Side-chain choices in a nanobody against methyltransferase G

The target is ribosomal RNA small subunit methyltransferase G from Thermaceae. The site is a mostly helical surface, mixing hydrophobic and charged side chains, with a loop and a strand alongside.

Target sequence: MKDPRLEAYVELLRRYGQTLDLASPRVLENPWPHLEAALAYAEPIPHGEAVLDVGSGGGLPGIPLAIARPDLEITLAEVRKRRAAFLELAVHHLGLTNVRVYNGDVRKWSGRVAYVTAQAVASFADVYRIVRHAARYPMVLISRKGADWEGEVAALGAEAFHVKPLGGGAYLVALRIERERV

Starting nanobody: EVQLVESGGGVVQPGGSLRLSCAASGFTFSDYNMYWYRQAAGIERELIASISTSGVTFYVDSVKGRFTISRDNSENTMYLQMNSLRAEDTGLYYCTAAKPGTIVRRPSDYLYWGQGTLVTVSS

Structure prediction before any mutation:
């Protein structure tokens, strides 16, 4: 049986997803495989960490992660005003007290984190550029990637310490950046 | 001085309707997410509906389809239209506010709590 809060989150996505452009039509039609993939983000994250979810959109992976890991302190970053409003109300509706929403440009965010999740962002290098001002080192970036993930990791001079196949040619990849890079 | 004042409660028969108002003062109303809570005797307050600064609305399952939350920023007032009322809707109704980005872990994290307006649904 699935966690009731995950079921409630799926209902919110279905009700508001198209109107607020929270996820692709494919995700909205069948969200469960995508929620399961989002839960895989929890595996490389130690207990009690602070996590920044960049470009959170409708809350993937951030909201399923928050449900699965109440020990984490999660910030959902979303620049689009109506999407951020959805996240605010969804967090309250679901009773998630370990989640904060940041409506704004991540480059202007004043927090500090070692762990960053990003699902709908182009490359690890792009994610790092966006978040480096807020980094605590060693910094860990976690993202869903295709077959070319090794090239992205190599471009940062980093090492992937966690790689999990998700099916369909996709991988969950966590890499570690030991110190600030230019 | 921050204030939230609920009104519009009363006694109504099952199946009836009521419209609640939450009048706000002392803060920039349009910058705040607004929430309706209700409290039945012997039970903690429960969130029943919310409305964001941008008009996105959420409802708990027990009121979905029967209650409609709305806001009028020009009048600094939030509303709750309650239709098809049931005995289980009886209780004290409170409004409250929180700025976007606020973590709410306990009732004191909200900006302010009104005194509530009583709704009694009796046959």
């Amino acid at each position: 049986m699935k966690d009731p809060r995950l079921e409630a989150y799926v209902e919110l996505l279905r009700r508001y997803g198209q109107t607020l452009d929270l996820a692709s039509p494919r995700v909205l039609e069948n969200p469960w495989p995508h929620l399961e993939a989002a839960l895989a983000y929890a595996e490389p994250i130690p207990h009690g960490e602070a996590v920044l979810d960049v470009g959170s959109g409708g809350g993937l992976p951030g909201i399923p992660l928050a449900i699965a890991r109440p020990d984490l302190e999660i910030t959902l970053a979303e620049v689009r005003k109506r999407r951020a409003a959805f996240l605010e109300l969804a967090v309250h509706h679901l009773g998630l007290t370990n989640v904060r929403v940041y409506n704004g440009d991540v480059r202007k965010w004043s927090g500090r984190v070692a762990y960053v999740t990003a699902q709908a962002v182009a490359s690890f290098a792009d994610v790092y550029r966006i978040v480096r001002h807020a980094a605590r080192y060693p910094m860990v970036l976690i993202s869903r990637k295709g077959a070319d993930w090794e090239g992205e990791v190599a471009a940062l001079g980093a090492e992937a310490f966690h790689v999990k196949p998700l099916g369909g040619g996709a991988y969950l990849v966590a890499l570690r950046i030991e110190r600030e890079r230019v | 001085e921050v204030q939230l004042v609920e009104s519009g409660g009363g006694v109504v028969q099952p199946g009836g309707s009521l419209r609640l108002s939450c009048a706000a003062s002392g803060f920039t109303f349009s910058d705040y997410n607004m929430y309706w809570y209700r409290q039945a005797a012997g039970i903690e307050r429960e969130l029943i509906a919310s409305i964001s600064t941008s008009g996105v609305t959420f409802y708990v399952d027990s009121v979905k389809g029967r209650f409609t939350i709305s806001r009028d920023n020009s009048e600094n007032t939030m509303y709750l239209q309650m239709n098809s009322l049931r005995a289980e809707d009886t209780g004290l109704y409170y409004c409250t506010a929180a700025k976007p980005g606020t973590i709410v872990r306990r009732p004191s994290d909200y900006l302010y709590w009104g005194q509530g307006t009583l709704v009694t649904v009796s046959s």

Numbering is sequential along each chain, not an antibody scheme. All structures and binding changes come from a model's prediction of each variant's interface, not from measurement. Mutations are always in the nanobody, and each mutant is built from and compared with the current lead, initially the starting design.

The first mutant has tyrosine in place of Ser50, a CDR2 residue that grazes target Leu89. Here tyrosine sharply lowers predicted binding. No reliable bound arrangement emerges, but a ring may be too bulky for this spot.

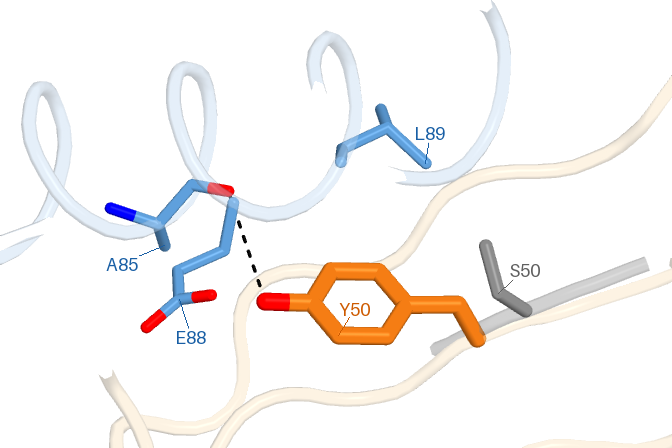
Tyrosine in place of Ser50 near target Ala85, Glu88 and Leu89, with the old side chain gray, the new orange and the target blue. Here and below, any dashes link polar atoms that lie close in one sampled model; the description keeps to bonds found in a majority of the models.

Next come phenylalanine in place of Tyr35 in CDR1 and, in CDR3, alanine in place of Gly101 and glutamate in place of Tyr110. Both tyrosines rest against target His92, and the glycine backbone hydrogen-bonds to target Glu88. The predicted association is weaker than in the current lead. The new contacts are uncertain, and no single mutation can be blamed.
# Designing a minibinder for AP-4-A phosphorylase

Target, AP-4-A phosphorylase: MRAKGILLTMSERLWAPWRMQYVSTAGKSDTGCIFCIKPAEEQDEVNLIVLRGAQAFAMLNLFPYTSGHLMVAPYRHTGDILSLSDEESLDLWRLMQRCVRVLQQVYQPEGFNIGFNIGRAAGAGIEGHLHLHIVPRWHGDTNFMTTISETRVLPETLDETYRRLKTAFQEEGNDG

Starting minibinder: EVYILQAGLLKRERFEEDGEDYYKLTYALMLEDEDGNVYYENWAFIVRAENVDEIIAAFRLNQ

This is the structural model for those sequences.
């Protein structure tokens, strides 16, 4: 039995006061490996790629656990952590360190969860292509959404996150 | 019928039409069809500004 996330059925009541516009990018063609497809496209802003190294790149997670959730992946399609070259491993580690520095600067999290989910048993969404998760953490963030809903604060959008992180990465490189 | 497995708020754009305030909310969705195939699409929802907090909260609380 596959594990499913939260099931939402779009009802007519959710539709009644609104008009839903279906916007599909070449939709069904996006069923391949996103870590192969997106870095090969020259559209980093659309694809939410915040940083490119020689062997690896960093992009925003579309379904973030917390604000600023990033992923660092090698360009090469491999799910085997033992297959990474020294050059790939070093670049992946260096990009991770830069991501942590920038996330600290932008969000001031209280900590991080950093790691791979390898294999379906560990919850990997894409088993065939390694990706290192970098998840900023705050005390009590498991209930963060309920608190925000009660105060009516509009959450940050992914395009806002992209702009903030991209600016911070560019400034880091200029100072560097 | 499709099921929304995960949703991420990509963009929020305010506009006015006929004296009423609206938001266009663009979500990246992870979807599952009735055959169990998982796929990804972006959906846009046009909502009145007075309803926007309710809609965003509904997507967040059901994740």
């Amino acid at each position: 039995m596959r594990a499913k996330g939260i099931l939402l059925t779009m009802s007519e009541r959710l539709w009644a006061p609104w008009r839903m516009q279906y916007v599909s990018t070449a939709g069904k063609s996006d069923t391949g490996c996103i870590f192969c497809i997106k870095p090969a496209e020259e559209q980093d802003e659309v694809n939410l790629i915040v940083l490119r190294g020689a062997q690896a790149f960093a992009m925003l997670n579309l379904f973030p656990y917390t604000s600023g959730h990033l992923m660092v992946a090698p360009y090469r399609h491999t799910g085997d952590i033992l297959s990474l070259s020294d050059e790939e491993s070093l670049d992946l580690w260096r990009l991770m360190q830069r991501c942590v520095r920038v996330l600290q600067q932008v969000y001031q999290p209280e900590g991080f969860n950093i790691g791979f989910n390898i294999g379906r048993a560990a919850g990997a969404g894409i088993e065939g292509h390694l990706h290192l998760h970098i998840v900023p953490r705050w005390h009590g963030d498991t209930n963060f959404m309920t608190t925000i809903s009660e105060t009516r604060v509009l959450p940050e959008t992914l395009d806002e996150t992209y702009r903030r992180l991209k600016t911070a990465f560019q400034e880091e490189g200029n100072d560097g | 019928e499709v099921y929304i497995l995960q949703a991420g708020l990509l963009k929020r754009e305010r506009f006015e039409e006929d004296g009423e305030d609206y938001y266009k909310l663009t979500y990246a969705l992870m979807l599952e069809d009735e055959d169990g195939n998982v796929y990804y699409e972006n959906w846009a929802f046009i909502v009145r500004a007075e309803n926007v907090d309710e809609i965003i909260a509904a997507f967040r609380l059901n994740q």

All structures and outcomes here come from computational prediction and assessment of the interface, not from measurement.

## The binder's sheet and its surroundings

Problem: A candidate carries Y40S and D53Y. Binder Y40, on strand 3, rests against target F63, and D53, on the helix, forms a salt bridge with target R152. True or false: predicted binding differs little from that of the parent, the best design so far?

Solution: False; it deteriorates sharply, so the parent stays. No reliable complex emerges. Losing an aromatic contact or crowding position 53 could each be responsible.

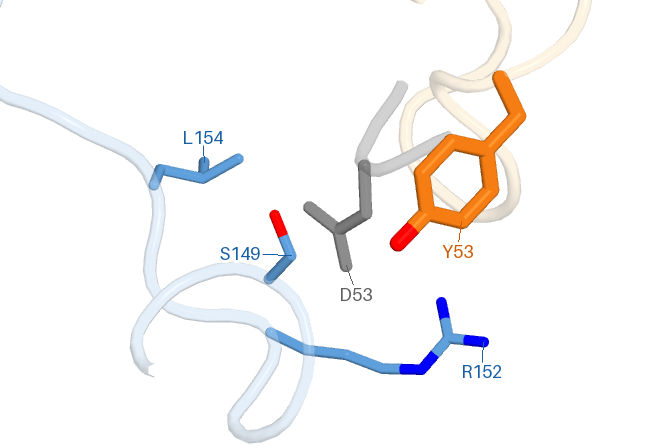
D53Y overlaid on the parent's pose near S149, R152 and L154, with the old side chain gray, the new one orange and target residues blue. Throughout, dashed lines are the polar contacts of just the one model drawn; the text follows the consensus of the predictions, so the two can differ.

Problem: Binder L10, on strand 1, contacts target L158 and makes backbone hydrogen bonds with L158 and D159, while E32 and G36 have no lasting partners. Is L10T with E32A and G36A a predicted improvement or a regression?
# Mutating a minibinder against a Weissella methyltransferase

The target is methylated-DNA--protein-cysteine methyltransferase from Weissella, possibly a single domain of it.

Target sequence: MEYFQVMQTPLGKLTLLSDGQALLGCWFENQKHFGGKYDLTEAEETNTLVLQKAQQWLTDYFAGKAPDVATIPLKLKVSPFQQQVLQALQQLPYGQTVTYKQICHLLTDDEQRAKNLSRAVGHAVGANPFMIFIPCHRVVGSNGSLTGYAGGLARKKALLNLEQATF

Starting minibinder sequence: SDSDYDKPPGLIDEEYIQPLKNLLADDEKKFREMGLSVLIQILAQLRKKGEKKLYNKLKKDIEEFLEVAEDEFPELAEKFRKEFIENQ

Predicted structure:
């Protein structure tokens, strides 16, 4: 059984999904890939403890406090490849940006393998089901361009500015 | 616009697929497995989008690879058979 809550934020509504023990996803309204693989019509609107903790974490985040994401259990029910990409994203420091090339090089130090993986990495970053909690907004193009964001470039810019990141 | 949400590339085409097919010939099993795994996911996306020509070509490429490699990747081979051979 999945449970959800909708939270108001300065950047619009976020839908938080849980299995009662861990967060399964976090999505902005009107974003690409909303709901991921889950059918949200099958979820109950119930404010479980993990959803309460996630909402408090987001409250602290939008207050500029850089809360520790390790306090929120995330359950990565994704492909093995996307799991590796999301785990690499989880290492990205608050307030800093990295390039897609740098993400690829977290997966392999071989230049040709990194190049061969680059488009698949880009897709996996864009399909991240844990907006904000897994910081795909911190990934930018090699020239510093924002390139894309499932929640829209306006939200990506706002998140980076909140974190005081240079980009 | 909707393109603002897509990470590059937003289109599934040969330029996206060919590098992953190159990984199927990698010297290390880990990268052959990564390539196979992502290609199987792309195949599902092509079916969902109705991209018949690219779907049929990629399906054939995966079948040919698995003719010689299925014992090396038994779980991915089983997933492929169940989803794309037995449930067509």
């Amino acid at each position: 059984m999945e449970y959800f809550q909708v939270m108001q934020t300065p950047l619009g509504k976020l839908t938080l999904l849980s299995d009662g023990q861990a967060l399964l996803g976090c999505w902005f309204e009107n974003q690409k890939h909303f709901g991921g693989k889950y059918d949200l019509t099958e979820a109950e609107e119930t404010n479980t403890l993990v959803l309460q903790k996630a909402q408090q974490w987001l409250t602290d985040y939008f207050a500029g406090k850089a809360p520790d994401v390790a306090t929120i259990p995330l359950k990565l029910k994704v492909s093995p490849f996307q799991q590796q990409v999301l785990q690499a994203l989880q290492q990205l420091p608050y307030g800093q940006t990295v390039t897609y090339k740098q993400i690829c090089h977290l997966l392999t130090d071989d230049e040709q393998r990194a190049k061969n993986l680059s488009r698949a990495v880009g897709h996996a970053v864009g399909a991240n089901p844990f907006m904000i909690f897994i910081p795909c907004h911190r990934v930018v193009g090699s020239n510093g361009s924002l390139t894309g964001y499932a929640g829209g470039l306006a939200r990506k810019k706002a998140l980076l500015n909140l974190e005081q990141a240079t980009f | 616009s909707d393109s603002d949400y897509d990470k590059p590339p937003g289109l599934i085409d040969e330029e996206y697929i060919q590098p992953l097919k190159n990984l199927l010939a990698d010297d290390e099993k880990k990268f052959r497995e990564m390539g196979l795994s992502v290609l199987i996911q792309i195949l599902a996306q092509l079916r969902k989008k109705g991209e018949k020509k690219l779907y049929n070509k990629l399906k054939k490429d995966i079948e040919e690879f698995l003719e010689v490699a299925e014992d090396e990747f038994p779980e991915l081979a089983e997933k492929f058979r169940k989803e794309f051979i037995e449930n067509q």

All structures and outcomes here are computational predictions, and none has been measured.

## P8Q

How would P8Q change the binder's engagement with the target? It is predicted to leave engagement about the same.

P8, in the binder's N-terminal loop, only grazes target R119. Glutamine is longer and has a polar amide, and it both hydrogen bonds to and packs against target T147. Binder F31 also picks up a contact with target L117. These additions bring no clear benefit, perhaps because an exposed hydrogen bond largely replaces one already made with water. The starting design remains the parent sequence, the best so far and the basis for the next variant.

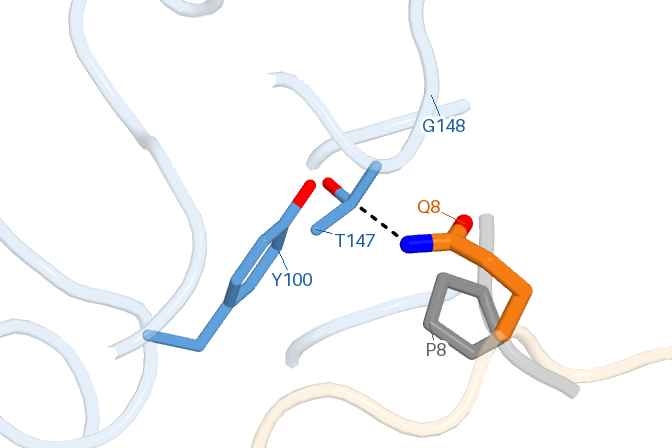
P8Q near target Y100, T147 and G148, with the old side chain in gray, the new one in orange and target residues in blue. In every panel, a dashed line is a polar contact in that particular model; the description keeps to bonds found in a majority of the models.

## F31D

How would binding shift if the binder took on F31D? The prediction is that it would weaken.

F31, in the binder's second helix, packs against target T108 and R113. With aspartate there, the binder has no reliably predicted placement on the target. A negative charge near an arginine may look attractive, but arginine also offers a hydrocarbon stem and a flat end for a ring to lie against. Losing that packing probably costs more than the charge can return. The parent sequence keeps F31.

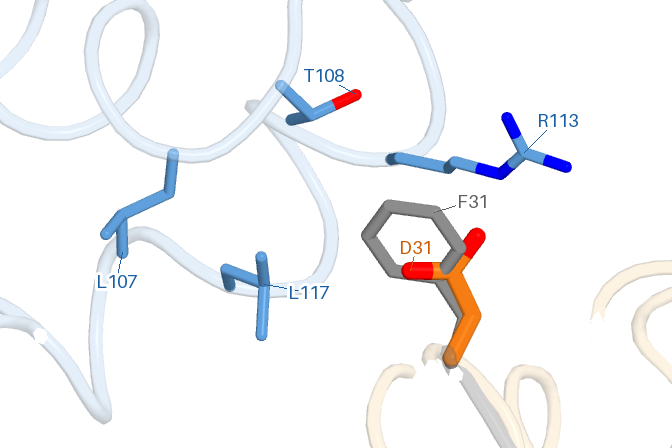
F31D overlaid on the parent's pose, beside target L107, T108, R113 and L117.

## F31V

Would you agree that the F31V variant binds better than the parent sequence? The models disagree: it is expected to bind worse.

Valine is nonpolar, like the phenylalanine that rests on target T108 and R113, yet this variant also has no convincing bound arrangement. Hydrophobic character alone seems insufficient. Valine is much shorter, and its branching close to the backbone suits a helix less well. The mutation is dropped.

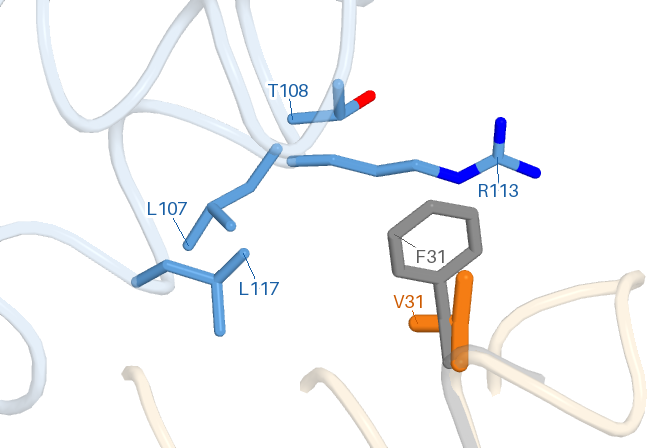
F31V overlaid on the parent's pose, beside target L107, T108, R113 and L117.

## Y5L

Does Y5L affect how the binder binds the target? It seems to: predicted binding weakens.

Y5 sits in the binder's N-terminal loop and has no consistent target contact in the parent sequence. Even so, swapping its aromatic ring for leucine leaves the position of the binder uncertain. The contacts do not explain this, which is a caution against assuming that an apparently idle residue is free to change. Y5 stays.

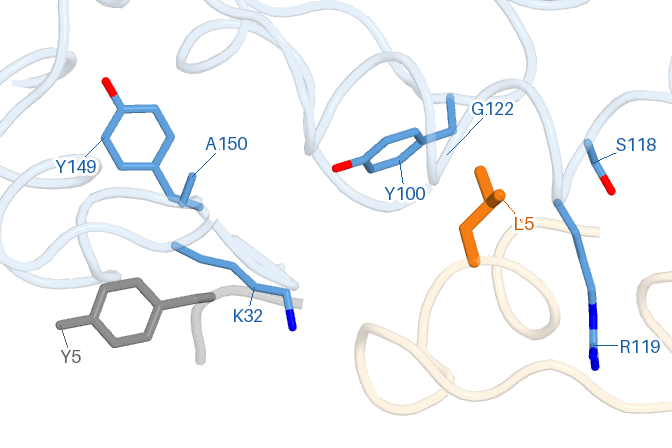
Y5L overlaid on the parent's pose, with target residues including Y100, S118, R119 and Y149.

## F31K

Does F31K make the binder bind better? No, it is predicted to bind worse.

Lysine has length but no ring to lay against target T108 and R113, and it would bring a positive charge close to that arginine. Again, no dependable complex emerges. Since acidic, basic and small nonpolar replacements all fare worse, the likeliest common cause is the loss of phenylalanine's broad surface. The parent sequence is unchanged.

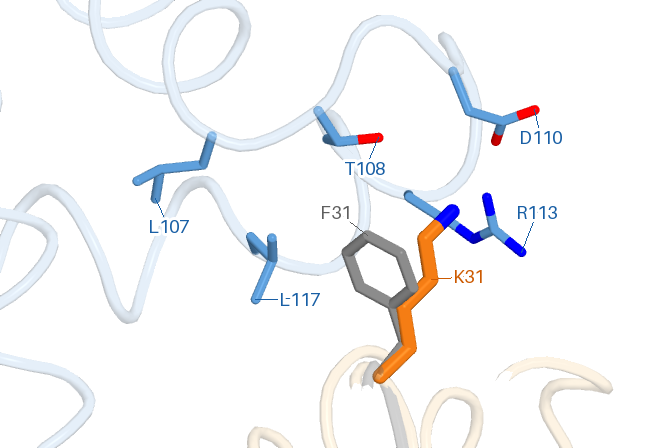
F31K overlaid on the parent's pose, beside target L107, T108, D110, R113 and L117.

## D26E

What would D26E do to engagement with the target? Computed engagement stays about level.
--------------------
» Task requirements
Only one stretch of the data is wanted: write out exactly the lines from the one holding "P8Q near target" through the one holding "Does F31K make", both included, without the pictures.

» Written solution
P8Q near target Y100, T147 and G148, with the old side chain in gray, the new one in orange and target residues in blue. In every panel, a dashed line is a polar contact in that particular model; the description keeps to bonds found in a majority of the models.

## F31D

How would binding shift if the binder took on F31D? The prediction is that it would weaken.

F31, in the binder's second helix, packs against target T108 and R113. With aspartate there, the binder has no reliably predicted placement on the target. A negative charge near an arginine may look attractive, but arginine also offers a hydrocarbon stem and a flat end for a ring to lie against. Losing that packing probably costs more than the charge can return. The parent sequence keeps F31.

F31D overlaid on the parent's pose, beside target L107, T108, R113 and L117.

## F31V

Would you agree that the F31V variant binds better than the parent sequence? The models disagree: it is expected to bind worse.

Valine is nonpolar, like the phenylalanine that rests on target T108 and R113, yet this variant also has no convincing bound arrangement. Hydrophobic character alone seems insufficient. Valine is much shorter, and its branching close to the backbone suits a helix less well. The mutation is dropped.

F31V overlaid on the parent's pose, beside target L107, T108, R113 and L117.

## Y5L

Does Y5L affect how the binder binds the target? It seems to: predicted binding weakens.

Y5 sits in the binder's N-terminal loop and has no consistent target contact in the parent sequence. Even so, swapping its aromatic ring for leucine leaves the position of the binder uncertain. The contacts do not explain this, which is a caution against assuming that an apparently idle residue is free to change. Y5 stays.

Y5L overlaid on the parent's pose, with target residues including Y100, S118, R119 and Y149.

## F31K

Does F31K make the binder bind better? No, it is predicted to bind worse.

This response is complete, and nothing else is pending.